Nach Angaben von Korrespondent.net: Das kalifornische Unternehmen Figure AI hat den Abschluss des Betriebs seiner humanoiden Roboter Figure 02 bekannt gegeben, wie Interesting Engineering berichtet. Dies geschah nach einem 11-monatigen Pilotprojekt im BMW-Werk in Spartanburg, South Carolina, wo die Roboter an der Produktionslinie arbeiteten.
Ergebnisse der Roboterarbeit
Während ihrer Nutzung halfen die Roboter dabei, über 30.000 BMW X3 zusammenzubauen und mehr als 90.000 Metallkomponenten zu laden.

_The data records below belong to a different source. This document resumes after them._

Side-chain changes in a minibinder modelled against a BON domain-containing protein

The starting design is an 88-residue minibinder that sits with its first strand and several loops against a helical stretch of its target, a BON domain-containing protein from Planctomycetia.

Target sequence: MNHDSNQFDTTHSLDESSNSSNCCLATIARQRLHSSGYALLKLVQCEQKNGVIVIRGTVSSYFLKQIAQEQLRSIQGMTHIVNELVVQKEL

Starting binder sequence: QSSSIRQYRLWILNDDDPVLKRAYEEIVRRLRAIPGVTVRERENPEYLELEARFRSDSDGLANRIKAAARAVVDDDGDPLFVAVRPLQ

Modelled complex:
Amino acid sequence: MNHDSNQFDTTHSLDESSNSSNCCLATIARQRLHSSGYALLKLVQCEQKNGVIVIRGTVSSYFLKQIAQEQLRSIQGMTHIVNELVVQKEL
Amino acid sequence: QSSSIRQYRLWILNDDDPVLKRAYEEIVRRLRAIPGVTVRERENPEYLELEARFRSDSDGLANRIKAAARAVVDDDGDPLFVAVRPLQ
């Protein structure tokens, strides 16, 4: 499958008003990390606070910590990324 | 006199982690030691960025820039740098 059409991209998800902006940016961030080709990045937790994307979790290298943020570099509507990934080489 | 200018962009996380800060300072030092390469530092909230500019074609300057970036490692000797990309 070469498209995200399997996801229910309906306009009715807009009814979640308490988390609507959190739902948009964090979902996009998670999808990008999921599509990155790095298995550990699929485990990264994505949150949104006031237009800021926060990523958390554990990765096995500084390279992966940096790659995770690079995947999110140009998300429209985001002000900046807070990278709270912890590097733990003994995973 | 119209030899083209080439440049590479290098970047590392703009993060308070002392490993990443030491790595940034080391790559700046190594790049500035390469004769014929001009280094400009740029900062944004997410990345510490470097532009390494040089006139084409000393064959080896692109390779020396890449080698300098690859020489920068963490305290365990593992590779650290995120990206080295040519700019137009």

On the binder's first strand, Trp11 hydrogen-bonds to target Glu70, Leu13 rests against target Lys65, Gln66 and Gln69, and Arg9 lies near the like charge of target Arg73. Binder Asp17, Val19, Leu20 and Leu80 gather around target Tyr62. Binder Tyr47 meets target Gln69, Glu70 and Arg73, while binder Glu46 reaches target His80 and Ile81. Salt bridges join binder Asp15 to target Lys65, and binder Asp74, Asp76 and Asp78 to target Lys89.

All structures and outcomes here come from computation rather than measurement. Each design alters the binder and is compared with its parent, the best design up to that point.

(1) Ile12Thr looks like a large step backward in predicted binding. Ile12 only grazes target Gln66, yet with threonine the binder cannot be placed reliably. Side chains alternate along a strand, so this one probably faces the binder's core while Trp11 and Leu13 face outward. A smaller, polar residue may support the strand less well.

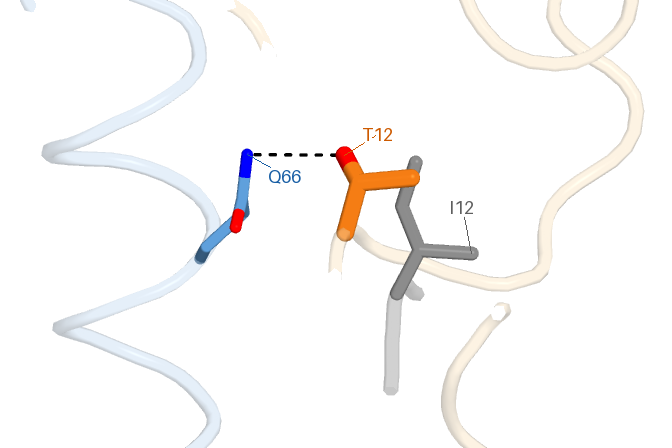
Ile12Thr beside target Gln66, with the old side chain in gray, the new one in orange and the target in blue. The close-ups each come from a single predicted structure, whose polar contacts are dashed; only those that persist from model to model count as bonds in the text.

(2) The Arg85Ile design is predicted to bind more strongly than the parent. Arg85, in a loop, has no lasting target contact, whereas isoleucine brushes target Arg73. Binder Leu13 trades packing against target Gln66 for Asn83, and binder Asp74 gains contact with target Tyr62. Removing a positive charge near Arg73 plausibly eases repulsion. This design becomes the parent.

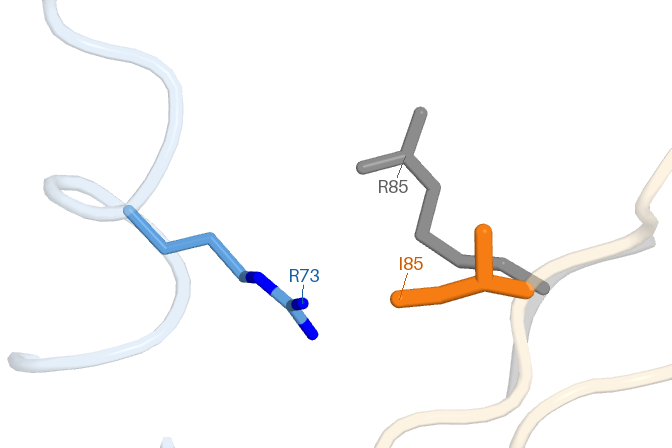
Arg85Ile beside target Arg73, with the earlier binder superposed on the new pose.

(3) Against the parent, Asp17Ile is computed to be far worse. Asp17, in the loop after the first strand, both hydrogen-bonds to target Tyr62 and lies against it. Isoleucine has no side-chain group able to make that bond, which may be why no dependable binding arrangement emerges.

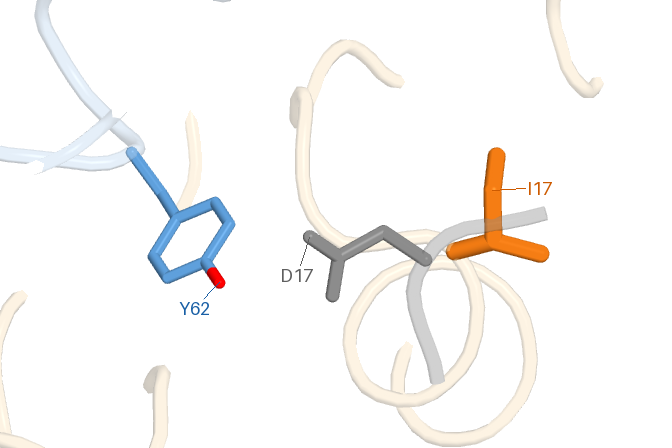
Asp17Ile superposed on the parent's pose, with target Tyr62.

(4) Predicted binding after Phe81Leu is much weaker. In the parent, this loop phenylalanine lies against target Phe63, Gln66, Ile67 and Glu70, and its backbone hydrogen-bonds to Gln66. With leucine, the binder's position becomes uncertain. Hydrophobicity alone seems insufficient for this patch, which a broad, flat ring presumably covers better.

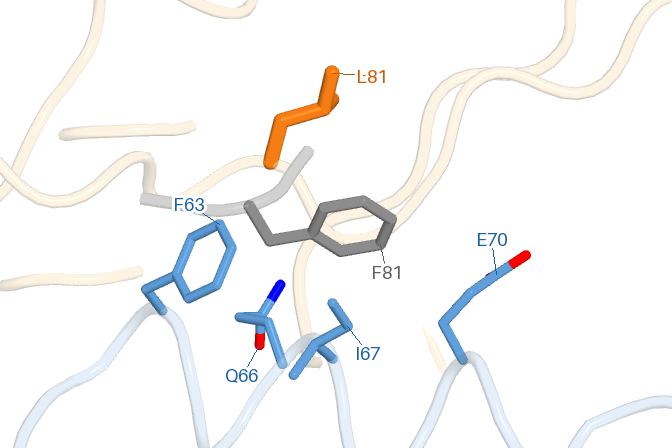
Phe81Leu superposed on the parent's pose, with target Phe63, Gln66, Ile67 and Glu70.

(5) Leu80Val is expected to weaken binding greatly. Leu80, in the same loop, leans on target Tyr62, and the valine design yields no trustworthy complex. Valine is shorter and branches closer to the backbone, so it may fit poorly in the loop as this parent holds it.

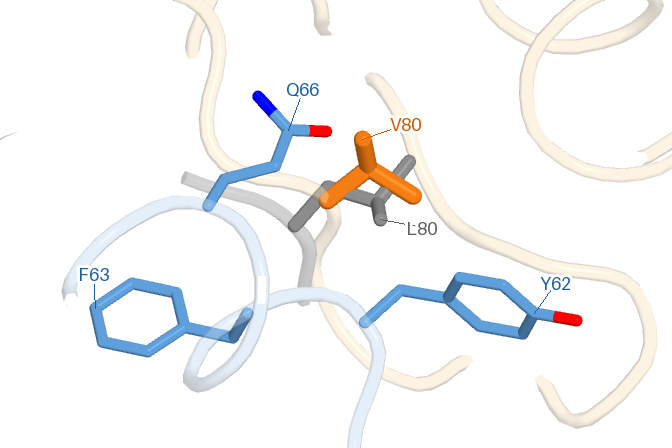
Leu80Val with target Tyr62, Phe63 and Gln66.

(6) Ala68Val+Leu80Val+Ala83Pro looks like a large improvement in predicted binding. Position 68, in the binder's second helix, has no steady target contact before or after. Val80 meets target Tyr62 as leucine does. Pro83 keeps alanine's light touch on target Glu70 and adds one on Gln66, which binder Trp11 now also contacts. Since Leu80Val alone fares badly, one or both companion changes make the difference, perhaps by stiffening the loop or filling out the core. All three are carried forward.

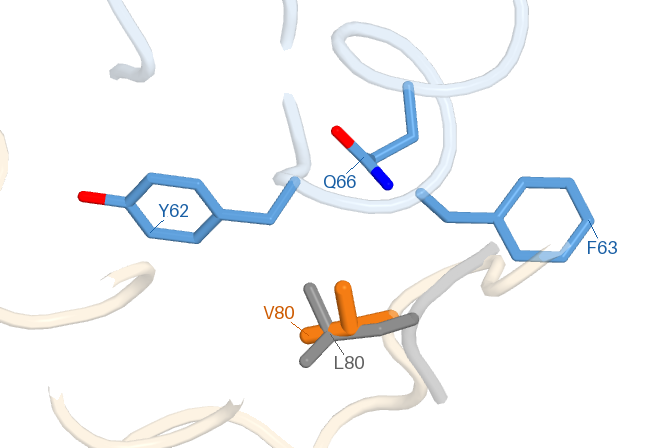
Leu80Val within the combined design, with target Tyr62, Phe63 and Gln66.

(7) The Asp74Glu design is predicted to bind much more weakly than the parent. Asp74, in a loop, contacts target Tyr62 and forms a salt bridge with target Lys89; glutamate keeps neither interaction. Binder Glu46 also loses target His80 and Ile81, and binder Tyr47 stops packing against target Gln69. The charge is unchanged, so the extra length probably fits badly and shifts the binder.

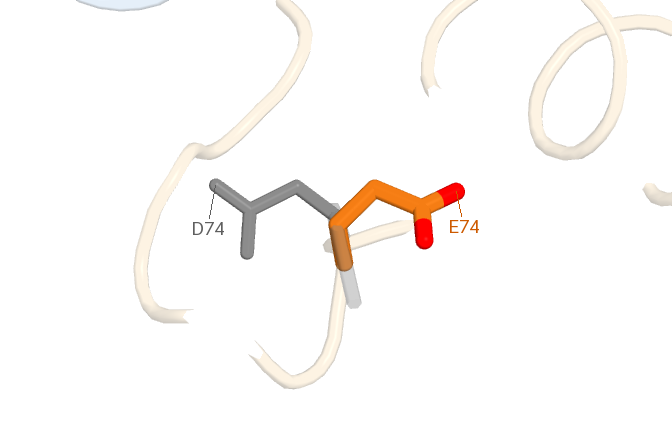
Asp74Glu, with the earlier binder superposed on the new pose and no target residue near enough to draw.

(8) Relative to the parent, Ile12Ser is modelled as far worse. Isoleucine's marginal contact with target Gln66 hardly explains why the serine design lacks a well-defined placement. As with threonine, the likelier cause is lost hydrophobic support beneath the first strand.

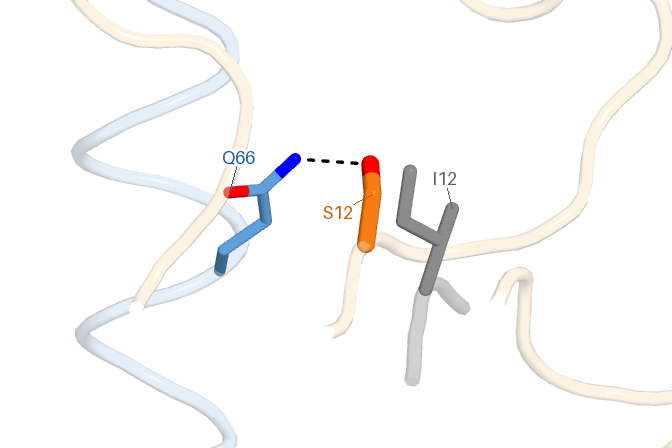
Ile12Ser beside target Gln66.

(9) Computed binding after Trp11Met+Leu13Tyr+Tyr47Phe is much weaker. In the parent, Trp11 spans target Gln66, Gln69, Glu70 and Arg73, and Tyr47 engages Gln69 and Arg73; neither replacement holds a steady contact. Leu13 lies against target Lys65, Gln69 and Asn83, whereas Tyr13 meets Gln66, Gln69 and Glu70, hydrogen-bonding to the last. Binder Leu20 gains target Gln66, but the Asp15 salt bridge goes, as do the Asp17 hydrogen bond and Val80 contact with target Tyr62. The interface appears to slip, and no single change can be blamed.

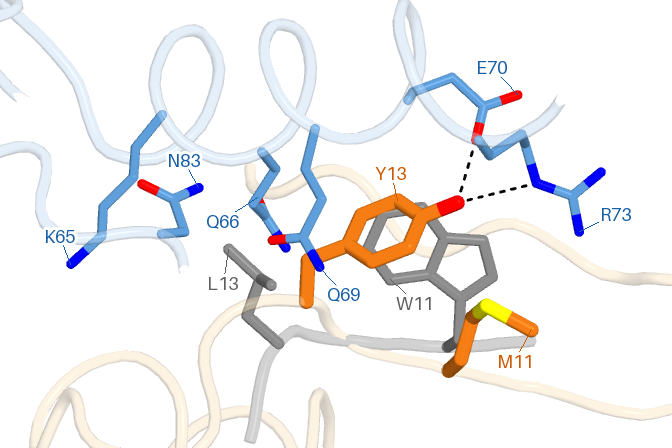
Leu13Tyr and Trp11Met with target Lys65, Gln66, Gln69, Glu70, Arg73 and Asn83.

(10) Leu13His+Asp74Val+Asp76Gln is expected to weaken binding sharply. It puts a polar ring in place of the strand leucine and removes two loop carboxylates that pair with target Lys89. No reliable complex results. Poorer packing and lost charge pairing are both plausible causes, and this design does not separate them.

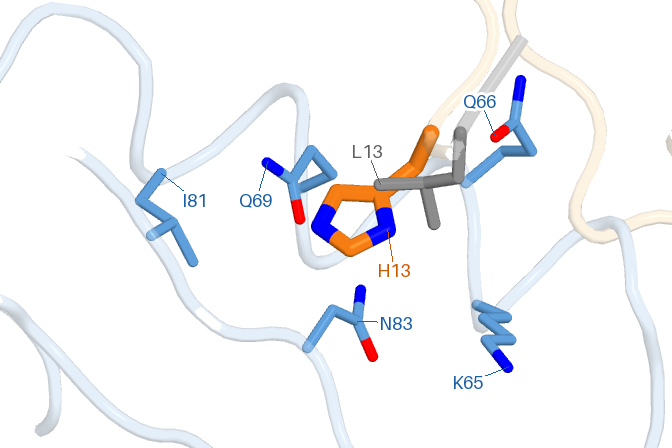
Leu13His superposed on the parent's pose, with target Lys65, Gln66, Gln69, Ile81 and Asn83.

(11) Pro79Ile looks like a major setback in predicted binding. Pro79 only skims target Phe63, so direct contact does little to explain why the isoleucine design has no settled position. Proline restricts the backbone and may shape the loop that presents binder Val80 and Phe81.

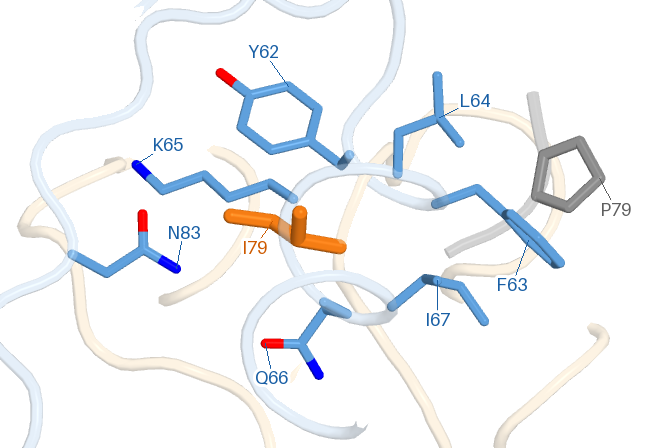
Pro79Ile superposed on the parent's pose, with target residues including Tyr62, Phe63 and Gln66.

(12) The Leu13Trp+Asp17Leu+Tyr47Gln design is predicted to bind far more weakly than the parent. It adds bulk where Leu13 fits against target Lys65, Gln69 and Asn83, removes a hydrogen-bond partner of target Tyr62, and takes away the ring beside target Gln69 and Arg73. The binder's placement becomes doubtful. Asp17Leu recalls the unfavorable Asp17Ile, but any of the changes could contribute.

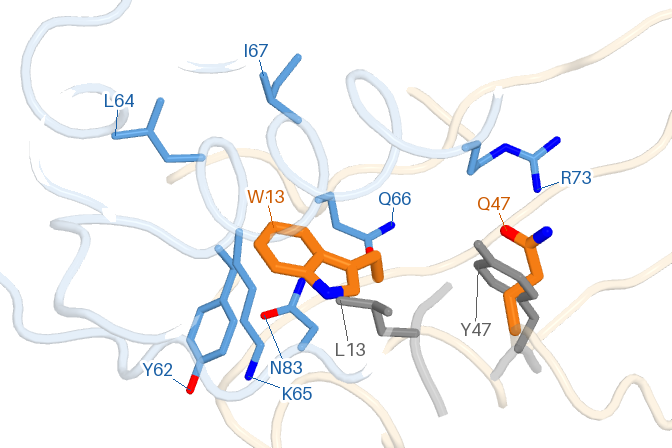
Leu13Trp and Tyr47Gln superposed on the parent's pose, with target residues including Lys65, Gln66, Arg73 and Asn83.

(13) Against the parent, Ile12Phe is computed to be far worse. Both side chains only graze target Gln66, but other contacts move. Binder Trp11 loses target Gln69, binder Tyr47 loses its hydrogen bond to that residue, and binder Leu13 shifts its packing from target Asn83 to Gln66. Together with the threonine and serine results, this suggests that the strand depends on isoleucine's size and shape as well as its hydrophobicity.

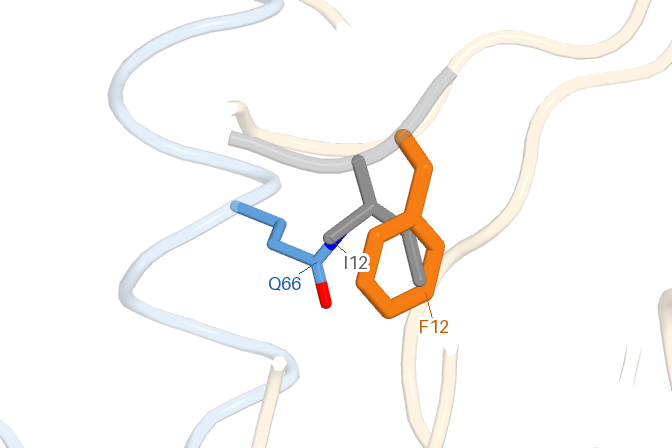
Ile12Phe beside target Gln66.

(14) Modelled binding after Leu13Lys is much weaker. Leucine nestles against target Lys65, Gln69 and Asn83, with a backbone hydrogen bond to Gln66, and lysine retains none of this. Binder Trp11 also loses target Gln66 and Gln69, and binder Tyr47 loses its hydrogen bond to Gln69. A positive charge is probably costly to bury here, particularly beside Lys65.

Das Unternehmen zeigte auch ein Video, das zahlreiche Schäden an den Gehäusen der Roboter dokumentiert, was auf ihre langanhaltende Nutzung in anspruchsvollen Produktionsbedingungen hinweist.
Excited to share our F.02 robots have contributed to the production of 30,000 cars at BMWToday we're sharing our learnings from an 11-month real world deployment as the F.02 fleet retires pic.twitter.com/rfWvb9PZzl
— Figure (@Figure_robot) November 19, 2025
Schlussfolgerungen von Figure AI
Das Unternehmen Figure betonte, dass die Abnutzungsspuren bestätigen, dass die Zusammenarbeit mit BMW kein reines Experiment war. Die F.02-Roboter arbeiteten fast ein Jahr lang erfolgreich seit der Einführung. Nach der anfänglichen Einrichtung integrierten sie sich schnell in den Arbeitsprozess und arbeiteten im zehnten Monat ihrer Nutzung bereits in vollem Umfang.
Das Hauptziel der Roboter war es, metallische Teile aus Containern zu entnehmen und mit einer Genauigkeit von 5 mm auf Schweißvorrichtungen zu platzieren. Der gesamte Montagezyklus dauerte 84 Sekunden, wobei 37 Sekunden für das Laden benötigten. Die Aufgabenausführungsgenauigkeit lag bei über 99%.
Probleme und neue Entwicklungen
Insgesamt arbeiteten die F.02-Roboter über 1250 Stunden, legten etwa 321 km im Werk zurück und arbeiteten 10 Stunden am Tag von Montag bis Freitag. Das anfälligste Element war das Unterarm, das über begrenzte Möglichkeiten für drei Freiheitsgrade und Kabelverlegung verfügte. Dies führte zu Problemen mit der Verkabelung und den Mikrocontrollern.
Diese Mängel wurden bei der Entwicklung der nächsten Generation von Robotern - Figure 03 - berücksichtigt, die ohne Verteilungsschaltung mit minimalen Kabeln im Handgelenk entworfen wurden, und die Motorcontroller sind jetzt direkt mit dem zentralen Computer verbunden.
Das Ende des Betriebs der F.02 markiert den Übergang des Unternehmens zu einer umfassenden Implementierung. Vertreter von Figure AI betonten: 'Figure 02 gab uns die ersten Lektionen darüber, was notwendig ist, damit das Produkt an die Kunden geliefert werden kann'. Nun bereitet sich das Unternehmen auf den Rollout des neuen Modells Figure 03 vor, das als bereit für die industrielle Massenanwendung angesehen wird.
Gleichzeitig ist es wichtig, auf globale Trends in der Nutzung von Robotern in der Produktion und im Service zu achten. Dies könnte auf eine Zukunft hindeuten, in der Automatisierung ein fester Bestandteil der Industrie wird und neue Möglichkeiten für Unternehmen und Wachstumseffizienz eröffnet.